Chen Bao-ji (陳保基 (陈保基, Chén Bǎojī); born 9 November 1953) is a Taiwanese nutritionist. He served as the Minister of Council of Agriculture from 6 February 2012 to 31 January 2016.

==Early life and education==
Chen was born in Chaozhou, Pingtung, on November 9, 1953. He graduated from National Taiwan University with a Bachelor of Science in animal science in 1975 and a Master of Science in animal science in 1977. He then completed doctoral studies in the United States, earning his Ph.D. in animal nutrition from Cornell University in 1989. His doctoral dissertation was titled, "Studies on the conversion of tryptophan to niacin in chickens and ducks."

==Council of Agriculture==

===2013 H7N9 flu virus outbreak===

In end of April 2013, during the H7N9 flu virus outbreak, Chen encouraged vendors offering live poultry slaughtering at traditional markets to sign contracts with legal slaughterhouses and change their selling practices. Customers were also advised to purchase meat products processed by legal slaughterhouses. He said that the ROC government would reimburse poultry sellers for any birds culled for carrying the virus.

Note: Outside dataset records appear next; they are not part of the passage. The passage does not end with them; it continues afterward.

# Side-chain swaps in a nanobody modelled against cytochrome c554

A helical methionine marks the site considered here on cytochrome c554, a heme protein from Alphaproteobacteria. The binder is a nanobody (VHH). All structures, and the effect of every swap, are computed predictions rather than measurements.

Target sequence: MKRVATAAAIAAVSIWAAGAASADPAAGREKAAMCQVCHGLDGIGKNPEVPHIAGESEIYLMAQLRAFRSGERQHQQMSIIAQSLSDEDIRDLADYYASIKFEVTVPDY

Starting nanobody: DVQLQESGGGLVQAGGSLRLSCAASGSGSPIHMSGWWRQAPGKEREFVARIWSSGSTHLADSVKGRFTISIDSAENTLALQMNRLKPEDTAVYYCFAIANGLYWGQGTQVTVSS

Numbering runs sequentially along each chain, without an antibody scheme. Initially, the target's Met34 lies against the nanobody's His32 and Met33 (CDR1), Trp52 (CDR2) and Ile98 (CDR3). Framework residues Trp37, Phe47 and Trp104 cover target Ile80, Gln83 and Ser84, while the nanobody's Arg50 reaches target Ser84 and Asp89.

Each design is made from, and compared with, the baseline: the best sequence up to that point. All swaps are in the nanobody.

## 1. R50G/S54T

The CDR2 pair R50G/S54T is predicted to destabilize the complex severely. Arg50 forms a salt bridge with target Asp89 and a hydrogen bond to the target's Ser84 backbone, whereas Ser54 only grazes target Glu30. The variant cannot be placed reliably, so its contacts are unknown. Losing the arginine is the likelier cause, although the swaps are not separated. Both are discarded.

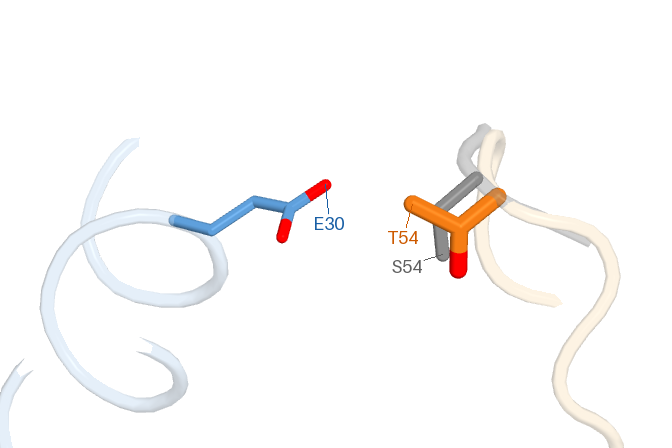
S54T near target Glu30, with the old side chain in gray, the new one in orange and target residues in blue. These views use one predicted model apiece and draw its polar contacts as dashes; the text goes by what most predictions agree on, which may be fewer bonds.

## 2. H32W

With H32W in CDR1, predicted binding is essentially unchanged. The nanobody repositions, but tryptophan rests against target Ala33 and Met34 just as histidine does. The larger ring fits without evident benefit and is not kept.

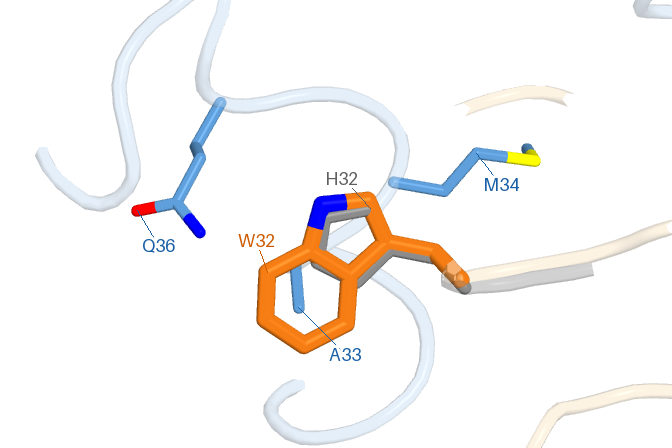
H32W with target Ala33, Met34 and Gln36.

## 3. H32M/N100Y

During an event held by the Poultry Association of the Republic of China in early May 2013, Chen said that food processing practice in Taiwan conformed with international standards, from feeding to slaughtering and shipping, and that he also guaranteed the food safety of all of the local chickens. He himself, accompanied by Health Minister Wen-ta Chiu, ate chicken during the event to promote the sale of Taiwan poultry products.